I’m betting you have bugger all chance of improving a modern engine with a dremel to the cylinder head and a cam grind.

You might make some improvements on an NA engine with your dremel – smoothing the port and intake manifold walls out, as they’ll likely just be as-cast surfaces but not with the cams.

The exception to that is where tuners can ignore some of the restrictions that the original manufacturer had – cost and most commonly emissions, life and drivability compromises.

(Or just stick a turbo on it…. 😉 )

Or just stick a turbo on it….

Yeah, I worked with a guy who built truck racing engines. The biggest problem they had was keeping the intake system from bursting. They’d just keep cranking up the boost, but the manifolding and gaskets couldn’t handle the boost pressure so it was like the Dutch boy fingering the dykes.

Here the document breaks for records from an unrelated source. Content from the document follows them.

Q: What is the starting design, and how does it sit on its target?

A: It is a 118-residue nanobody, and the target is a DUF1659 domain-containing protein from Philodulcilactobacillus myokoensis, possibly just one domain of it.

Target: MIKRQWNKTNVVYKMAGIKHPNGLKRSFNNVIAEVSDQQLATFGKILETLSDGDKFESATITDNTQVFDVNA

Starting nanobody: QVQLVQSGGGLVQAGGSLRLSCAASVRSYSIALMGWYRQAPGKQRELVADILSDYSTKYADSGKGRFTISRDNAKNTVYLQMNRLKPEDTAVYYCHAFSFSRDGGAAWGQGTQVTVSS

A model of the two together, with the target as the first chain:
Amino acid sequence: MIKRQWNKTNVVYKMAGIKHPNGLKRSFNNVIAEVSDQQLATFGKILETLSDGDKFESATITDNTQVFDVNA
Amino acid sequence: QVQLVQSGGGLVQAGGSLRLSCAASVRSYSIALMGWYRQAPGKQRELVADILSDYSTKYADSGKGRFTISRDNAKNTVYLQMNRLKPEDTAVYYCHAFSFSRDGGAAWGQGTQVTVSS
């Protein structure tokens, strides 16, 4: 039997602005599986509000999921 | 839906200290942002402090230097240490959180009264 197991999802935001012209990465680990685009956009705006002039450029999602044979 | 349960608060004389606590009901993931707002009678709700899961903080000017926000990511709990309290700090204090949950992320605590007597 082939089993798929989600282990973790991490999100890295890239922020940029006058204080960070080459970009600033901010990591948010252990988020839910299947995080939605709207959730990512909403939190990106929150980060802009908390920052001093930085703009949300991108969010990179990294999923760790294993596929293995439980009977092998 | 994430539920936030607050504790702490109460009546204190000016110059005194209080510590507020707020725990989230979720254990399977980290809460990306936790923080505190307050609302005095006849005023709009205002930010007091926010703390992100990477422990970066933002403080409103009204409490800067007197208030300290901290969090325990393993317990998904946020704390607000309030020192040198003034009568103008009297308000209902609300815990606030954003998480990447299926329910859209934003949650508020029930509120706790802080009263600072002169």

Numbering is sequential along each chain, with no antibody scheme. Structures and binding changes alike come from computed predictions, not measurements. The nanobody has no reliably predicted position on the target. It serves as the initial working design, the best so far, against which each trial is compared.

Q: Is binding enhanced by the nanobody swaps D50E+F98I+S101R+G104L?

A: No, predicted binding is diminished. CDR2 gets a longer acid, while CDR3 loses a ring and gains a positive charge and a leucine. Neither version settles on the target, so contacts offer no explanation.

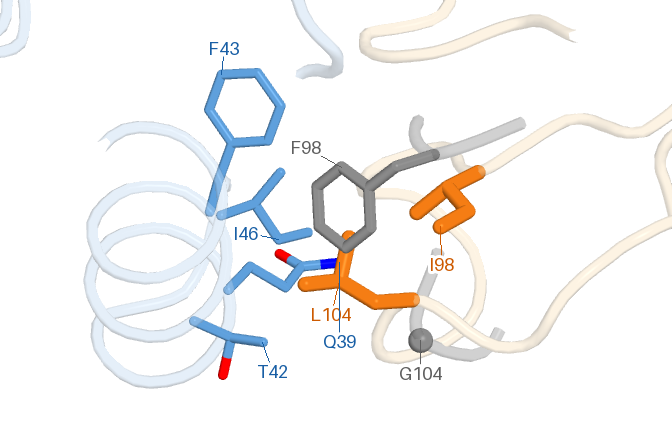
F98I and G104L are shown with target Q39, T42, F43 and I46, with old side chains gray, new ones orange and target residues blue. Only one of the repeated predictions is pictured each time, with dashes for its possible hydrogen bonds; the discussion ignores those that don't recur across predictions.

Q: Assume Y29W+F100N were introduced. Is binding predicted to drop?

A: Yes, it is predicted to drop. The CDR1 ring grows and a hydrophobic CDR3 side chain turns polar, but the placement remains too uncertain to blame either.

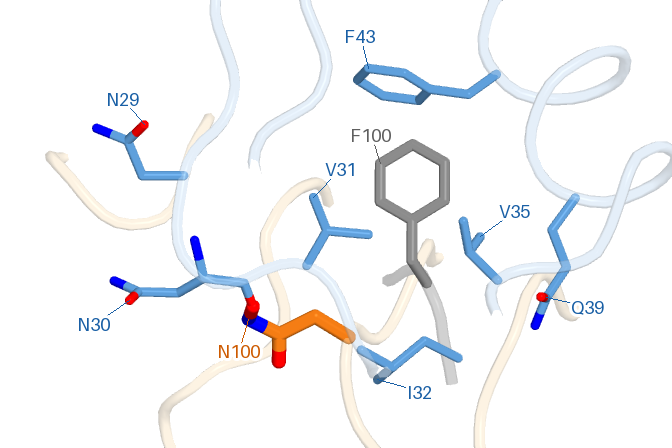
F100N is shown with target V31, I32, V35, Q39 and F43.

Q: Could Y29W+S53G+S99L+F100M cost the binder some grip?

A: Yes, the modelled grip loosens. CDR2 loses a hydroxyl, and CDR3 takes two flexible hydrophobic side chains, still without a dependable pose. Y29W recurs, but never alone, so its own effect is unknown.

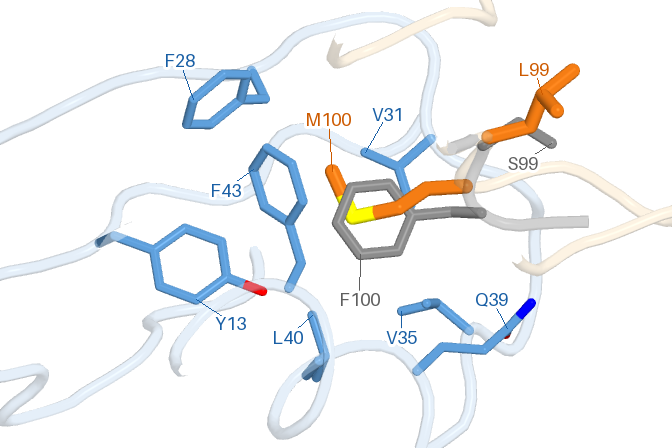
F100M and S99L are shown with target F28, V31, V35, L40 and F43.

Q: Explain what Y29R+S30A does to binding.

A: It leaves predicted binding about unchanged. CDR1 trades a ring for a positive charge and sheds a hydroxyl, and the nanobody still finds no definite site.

Edit: I gather from watching YouTube videos that they’ve solved the intake bursting problem and now they’re dealing with the exploding crankcase problem. Ain’t gonna solve that one by doubling up on hose clips.

One more.

modern engines amaze me

And yet people still complain about them and wish for the ‘good old days’.

Now that Le Mans is running right now, I just remembered that Chevy pushrod engines have won a bunch of class victories in sportscar racing. For example, 2015 Le Mans 24 Hours, first in class ahead of a bunch of Ferraris and Porches. Not to mention the ALMS series. That big Chevy engine doesn’t seem to do so bad for an old pushrod design.